The Indian oil and gas group raises a $750 million 30-year bond, its second debt offering in two weeks, riding on improved market sentiment.
Mukesh Ambani
Mukesh Ambani

Reliance Industries sold a $750 million 30-year bond on Wednesday morning, just a fortnight after it priced India’s first bond of the year, extending its tenor whilst making use of improved market sentiment.

The Mumbai-based Indian oil and gas group run by Mukesh Ambani priced its latest Reg S/144A bond at Treasuries plus 262.5 basis points, which is 22bp tighter than its initial price offering, according to a term sheet seen by FinanceAsia.

It has a coupon of 4.875%, which is the lowest coupon achieved by an Asian private corporate issuer in the 30-year bucket.

“The issuer was opportunistically looking do to a longer tenor and patience paid off,” a Hong Kong-based debt capital market banker told FinanceAsia. “Reliance received impressive results on the 30-year bond, with investors not only recognising the quality but scarcity of the issuer.”

Market sentiment turned positive on Tuesday morning, with a number of issuers taking advantage of the window. For starters, Greece’s finance minister is backing a debt exchange rather than the writedown proposed by the Greek prime minister, while crude oil prices also surged from below $50 per barrel to $54 after BP indicated it would cut 2015 investments — which is constructive for Reliance Industries.

Asian credit spreads tightened after London markets opened, with credit default swaps — a measure of corporate credit risk — and Asian indices coming in some 2bp. The iTraxx IG Asia index was quoted at 109bp/111bp.

Order books for Reliance’s latest bond reached $2.3 billion from more than 160 accounts, with 47% of the notes going to Asian investors, 45% to US investors and the remainder to European accounts.

Fund managers subscribed to slightly more than half of the offering, followed by insurers with 31%, private funds with 8%, central banks and sovereign wealth funds with 6%, banks with 2% and private banks with 1%, according to the source familiar with the matter.

The improvement in risk-taking activity not only helped garner strong support for Reliance’s deal but other transactions, including Shimao Property’s $800 million seven-year bond and Tower Bersama’s $350 million seven-year note.

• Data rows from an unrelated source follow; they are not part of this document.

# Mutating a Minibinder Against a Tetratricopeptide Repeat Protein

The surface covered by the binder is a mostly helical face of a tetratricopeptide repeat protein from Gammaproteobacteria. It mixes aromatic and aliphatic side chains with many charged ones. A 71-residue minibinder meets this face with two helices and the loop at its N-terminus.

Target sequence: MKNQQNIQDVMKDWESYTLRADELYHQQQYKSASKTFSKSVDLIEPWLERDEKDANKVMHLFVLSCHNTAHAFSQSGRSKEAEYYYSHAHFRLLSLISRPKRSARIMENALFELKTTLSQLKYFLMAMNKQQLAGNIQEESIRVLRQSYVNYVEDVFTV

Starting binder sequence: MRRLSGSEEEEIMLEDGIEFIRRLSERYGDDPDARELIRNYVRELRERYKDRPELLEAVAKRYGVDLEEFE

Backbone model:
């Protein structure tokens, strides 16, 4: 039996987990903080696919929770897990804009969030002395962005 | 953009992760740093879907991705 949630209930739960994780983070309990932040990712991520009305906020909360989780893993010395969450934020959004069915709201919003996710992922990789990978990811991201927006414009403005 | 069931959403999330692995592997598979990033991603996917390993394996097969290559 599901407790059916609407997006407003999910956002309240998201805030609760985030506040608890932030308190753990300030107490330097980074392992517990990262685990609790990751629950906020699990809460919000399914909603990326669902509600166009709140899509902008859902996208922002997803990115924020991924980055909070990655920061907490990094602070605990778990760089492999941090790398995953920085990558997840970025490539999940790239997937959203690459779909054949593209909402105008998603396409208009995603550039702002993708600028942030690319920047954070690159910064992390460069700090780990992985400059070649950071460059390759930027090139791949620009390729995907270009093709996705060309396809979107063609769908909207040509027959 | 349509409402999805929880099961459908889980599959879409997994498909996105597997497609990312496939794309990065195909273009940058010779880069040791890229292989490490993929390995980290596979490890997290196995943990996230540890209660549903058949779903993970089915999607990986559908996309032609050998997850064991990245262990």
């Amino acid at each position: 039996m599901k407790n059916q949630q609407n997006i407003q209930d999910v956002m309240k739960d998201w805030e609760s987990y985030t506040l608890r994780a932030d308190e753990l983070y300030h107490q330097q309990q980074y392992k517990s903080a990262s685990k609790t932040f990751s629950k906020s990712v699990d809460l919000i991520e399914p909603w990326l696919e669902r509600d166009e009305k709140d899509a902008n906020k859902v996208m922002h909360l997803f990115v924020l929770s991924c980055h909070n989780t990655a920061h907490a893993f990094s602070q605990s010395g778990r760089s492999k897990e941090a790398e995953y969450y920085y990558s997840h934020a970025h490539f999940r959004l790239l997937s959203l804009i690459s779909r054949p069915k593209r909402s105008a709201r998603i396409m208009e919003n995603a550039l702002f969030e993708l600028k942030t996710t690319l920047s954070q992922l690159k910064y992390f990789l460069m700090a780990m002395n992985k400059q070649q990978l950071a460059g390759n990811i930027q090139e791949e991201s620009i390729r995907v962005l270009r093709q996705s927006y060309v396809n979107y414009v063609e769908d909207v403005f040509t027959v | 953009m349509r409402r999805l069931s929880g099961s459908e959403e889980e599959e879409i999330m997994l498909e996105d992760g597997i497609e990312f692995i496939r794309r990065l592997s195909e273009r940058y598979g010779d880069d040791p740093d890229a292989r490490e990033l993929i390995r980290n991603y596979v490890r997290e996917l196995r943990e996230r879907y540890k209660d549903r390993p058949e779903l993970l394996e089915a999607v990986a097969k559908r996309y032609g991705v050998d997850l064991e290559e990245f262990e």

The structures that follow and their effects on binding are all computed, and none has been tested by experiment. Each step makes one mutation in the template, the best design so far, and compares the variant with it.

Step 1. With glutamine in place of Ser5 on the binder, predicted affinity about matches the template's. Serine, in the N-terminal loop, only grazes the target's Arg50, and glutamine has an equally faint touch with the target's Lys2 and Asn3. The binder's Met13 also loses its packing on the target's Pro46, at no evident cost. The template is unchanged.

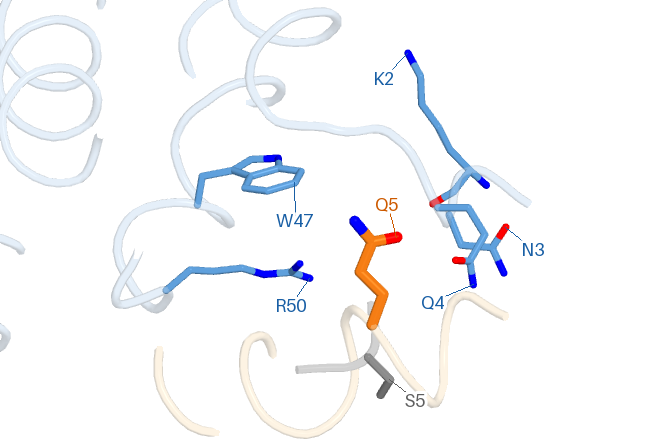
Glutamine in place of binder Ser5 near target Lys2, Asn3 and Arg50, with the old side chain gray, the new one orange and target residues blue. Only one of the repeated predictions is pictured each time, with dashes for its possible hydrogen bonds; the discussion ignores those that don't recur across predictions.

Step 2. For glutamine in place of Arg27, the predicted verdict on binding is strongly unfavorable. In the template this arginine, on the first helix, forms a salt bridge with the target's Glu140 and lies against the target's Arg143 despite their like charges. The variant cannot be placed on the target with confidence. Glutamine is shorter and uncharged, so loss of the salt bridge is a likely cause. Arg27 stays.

Reliance Industries raised a $1 billion 10-year senior unsecured bond on January 21, which attracted a global order book of $4.5 billion from 272 accounts.


The closest comparables for Reliance Industry’s bond include its existing 6.125% bond maturing in October 2040, which was trading at a yield-to-maturity of 4.9%, according to a source familiar with the matter.

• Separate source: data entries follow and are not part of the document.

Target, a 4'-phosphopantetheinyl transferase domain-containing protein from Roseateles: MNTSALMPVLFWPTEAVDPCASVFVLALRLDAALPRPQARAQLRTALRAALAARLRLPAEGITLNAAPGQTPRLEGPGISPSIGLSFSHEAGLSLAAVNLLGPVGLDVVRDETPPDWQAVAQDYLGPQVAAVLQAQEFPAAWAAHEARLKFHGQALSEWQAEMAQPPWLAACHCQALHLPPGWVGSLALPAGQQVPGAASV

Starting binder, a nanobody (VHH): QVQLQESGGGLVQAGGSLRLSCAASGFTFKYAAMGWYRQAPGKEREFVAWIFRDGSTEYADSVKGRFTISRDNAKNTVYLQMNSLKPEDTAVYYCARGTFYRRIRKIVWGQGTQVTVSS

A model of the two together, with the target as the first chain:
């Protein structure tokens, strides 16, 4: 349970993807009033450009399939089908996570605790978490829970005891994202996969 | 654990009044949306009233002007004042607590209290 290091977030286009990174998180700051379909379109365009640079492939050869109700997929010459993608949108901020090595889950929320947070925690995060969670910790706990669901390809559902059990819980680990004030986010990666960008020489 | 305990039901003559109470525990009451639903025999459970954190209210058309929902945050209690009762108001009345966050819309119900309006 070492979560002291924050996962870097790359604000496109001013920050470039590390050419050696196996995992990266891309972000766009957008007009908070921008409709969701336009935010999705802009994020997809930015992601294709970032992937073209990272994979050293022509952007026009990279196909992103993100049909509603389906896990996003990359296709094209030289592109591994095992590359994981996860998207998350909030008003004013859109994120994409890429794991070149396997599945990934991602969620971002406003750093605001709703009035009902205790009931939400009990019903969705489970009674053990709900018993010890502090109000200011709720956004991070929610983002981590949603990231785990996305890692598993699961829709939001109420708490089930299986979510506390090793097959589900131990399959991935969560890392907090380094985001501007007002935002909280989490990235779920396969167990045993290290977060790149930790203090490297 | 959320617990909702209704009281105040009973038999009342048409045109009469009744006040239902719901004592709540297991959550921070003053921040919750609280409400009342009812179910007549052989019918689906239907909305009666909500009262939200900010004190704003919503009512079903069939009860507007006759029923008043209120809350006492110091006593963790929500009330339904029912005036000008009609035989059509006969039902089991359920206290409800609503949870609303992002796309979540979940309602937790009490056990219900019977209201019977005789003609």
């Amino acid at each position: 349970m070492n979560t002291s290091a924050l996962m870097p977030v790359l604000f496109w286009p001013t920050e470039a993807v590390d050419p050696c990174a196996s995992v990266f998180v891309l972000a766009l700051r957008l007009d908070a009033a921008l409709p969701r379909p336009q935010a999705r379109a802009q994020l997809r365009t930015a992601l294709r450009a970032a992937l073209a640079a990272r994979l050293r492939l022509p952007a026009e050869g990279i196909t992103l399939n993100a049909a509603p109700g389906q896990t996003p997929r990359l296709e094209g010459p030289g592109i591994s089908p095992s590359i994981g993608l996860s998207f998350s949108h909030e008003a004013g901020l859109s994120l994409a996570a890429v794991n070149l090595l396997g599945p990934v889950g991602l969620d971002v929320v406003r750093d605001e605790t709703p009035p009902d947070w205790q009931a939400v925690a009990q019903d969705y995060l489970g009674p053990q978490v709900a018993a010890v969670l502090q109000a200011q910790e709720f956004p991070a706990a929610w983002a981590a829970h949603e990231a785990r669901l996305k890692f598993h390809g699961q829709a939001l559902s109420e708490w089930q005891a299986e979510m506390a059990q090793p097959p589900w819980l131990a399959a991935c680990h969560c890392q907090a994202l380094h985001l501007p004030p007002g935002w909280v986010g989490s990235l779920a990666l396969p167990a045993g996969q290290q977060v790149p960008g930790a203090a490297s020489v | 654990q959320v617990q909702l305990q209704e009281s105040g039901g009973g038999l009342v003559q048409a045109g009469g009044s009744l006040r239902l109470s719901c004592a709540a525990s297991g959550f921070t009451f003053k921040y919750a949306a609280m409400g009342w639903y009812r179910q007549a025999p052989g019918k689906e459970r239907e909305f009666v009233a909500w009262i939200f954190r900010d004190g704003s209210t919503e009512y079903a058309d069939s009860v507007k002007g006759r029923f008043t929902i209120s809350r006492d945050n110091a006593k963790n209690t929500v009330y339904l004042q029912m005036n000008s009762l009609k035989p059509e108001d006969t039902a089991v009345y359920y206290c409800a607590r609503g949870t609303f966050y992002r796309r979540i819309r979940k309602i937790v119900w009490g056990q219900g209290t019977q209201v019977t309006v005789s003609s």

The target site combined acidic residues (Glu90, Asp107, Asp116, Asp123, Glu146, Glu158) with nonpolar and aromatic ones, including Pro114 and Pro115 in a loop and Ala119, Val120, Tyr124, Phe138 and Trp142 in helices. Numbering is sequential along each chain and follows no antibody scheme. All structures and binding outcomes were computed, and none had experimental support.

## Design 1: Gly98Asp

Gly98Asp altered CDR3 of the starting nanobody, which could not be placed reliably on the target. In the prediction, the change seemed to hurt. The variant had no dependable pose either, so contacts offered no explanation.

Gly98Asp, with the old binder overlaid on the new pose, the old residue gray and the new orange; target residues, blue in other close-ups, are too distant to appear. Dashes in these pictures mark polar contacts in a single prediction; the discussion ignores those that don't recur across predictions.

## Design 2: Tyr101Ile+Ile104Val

Other comparables include Korea Gas and China National Offshore Oil Corp’s outstanding notes expiring in January 2042 and April 2044. They were trading at a YTM of 3.4% and 4.05% and have a coupon of 6.125% and 4.875% respectively.

“Although the pick-up to Reliance’s existing 2040 bond initially looks a tad skinny, we note that the ongoing low-yield environment is pushing credit curves flat as cashed-up life insurers — whose yield targets get more challenging by the day — compete for scarce long-dated investment-grade assets,” said a Hong Kong-based credit analyst.

The company reported third-quarter earnings in January, which showed that net debt to Ebitda had risen to 0.33 times, compared to 0.04 times at the end of the 2014 financial year. Gross debt was reported at Rs1.5 trillion ($24.3 billion) against liquid assets of Rs787 billion.

Declining crude oil prices hit the company's financials, with revenue down 15% and Ebitda down 7% quarter-on-quarter.

Barclays, Bank of America Merrill Lynch, Citi and HSBC were the joint bookrunners of the Baa2/BBB+ transaction.